**** Supplied material

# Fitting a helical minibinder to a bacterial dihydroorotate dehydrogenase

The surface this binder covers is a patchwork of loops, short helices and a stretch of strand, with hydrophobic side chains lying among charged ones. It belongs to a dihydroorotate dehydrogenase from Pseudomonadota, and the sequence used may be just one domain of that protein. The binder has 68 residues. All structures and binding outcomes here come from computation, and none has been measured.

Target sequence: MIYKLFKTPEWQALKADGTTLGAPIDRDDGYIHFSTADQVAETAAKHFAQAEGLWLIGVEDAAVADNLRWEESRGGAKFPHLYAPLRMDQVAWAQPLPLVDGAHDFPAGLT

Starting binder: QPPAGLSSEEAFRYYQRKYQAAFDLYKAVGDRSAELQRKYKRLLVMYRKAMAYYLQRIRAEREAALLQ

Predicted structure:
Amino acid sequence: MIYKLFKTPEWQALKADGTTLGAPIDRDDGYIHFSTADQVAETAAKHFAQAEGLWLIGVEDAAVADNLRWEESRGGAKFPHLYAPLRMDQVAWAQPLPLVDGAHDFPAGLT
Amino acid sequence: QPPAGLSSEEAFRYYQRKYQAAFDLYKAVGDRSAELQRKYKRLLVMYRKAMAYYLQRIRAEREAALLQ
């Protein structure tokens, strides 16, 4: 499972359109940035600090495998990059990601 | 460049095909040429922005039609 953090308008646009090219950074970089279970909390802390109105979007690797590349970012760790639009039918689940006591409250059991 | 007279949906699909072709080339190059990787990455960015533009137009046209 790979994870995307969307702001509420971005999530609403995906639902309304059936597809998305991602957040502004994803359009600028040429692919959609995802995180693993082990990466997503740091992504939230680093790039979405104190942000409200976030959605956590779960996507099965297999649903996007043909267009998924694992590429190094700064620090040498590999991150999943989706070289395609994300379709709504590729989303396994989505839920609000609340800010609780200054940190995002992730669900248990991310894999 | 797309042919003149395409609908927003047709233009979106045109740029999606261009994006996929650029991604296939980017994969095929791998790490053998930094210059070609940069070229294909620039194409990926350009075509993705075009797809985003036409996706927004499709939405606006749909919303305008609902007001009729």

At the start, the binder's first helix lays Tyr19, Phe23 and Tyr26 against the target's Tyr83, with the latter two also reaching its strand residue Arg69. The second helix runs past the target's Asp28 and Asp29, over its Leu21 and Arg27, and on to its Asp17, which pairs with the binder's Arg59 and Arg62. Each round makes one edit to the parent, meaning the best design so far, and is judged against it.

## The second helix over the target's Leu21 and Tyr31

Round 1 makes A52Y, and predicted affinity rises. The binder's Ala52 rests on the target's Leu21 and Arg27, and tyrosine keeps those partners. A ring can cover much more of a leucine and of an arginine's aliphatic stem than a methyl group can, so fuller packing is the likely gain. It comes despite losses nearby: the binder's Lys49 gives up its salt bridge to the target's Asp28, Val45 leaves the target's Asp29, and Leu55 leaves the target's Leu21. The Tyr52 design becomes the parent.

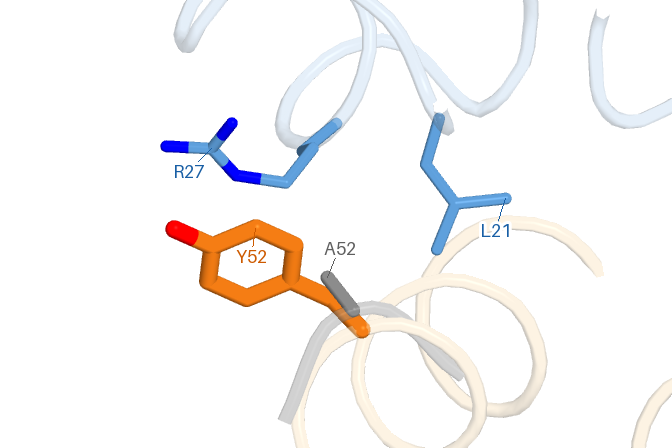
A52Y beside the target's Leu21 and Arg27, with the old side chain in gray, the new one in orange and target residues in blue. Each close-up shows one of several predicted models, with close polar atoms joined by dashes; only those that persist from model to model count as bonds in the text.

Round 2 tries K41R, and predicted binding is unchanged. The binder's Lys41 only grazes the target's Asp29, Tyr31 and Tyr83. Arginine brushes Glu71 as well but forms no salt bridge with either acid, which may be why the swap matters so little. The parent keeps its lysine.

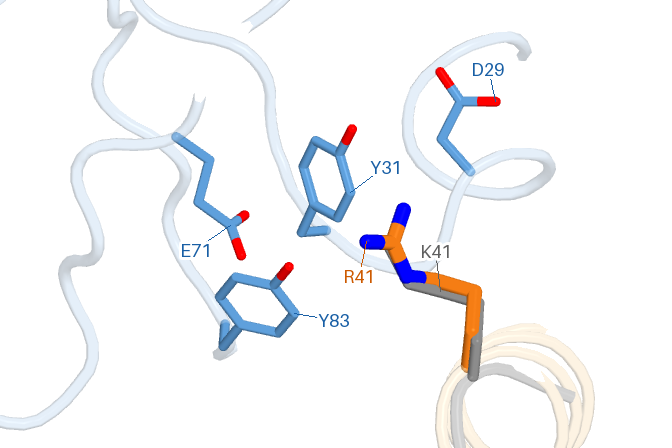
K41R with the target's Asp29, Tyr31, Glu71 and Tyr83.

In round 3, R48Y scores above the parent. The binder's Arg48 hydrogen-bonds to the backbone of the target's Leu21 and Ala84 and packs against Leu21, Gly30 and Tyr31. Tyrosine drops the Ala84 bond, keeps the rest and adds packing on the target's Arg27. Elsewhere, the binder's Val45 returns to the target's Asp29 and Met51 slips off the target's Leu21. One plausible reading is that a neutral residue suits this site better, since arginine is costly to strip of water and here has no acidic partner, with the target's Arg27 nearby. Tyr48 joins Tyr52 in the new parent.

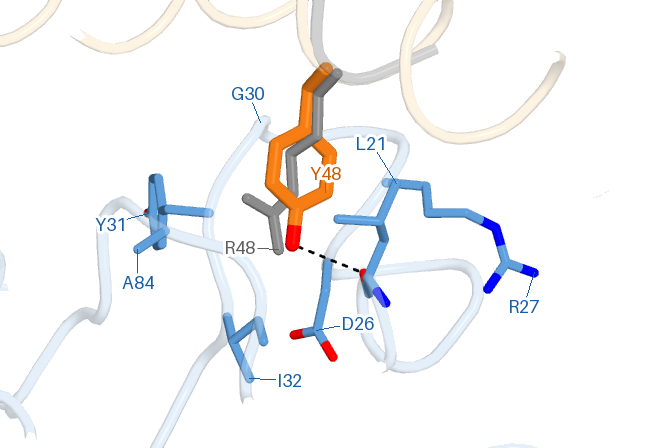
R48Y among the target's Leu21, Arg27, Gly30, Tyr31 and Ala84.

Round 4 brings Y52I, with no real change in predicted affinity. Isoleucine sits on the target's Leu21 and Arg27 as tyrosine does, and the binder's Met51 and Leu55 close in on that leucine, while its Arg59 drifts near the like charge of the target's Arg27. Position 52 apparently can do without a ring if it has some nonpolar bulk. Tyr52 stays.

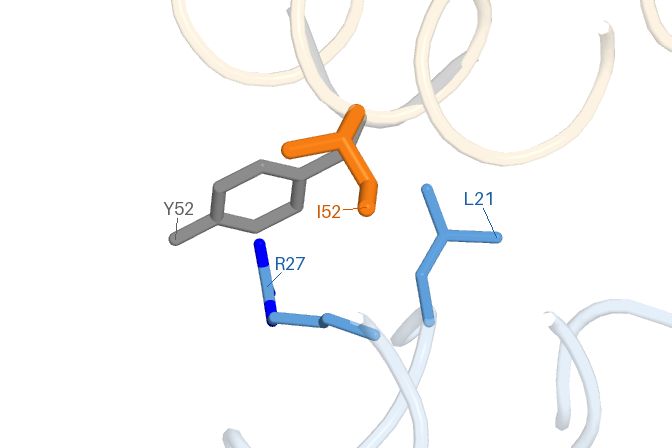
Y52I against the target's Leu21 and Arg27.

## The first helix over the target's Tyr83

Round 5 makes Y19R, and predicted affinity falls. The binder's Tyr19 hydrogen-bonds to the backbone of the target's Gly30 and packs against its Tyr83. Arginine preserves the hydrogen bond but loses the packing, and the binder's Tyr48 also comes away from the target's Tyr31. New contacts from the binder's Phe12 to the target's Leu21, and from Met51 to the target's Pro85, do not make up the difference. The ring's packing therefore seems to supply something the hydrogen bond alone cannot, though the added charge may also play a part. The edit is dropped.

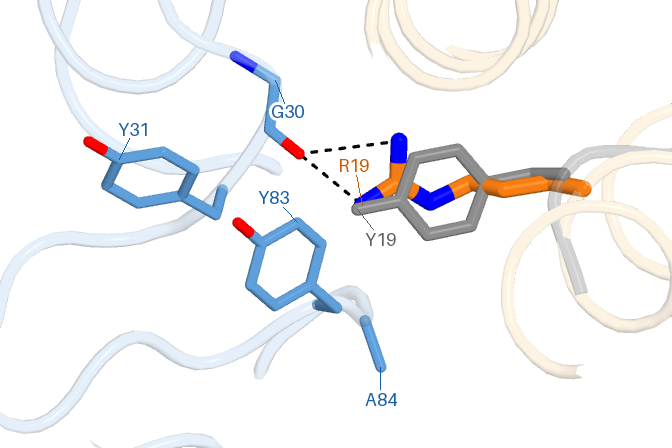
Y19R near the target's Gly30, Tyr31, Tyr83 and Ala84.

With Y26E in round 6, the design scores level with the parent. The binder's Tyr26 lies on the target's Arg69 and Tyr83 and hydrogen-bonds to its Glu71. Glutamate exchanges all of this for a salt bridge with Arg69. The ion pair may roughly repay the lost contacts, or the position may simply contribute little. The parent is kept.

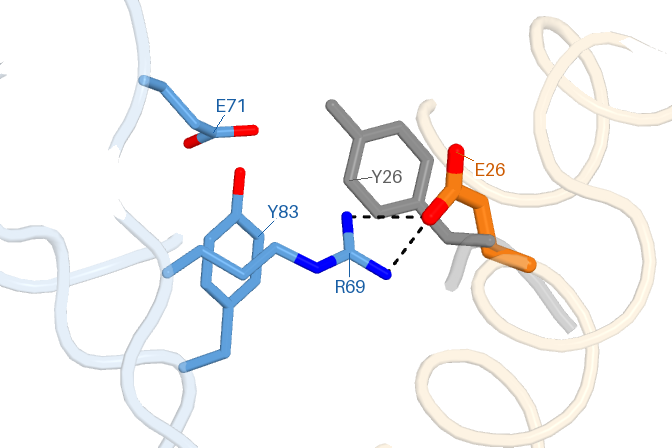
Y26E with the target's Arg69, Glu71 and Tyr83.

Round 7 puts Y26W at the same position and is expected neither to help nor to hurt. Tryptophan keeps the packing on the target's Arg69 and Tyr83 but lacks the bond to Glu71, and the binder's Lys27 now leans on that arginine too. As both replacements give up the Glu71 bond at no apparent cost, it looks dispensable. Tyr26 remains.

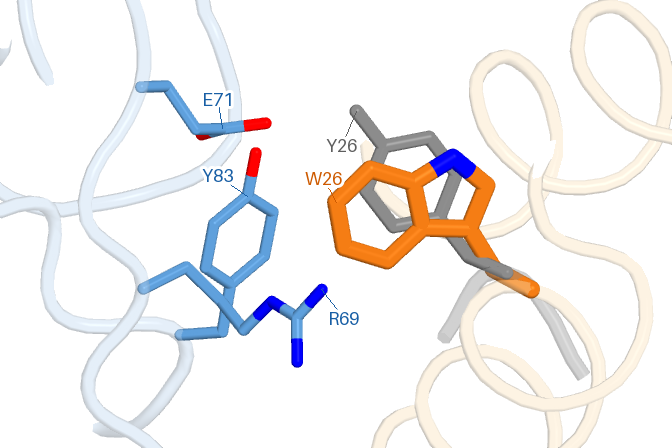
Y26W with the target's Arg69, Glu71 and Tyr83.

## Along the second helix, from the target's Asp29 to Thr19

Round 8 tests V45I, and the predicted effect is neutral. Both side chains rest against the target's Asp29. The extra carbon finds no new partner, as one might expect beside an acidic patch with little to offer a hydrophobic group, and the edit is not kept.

********

Work instruction — Give back exactly, and solely, the section of the data above bounded by the line containing "In round 3, R48Y" and the line containing "R48Y among the", both bounding lines included and pictures omitted.

Worked solution —
In round 3, R48Y scores above the parent. The binder's Arg48 hydrogen-bonds to the backbone of the target's Leu21 and Ala84 and packs against Leu21, Gly30 and Tyr31. Tyrosine drops the Ala84 bond, keeps the rest and adds packing on the target's Arg27. Elsewhere, the binder's Val45 returns to the target's Asp29 and Met51 slips off the target's Leu21. One plausible reading is that a neutral residue suits this site better, since arginine is costly to strip of water and here has no acidic partner, with the target's Arg27 nearby. Tyr48 joins Tyr52 in the new parent.

R48Y among the target's Leu21, Arg27, Gly30, Tyr31 and Ala84.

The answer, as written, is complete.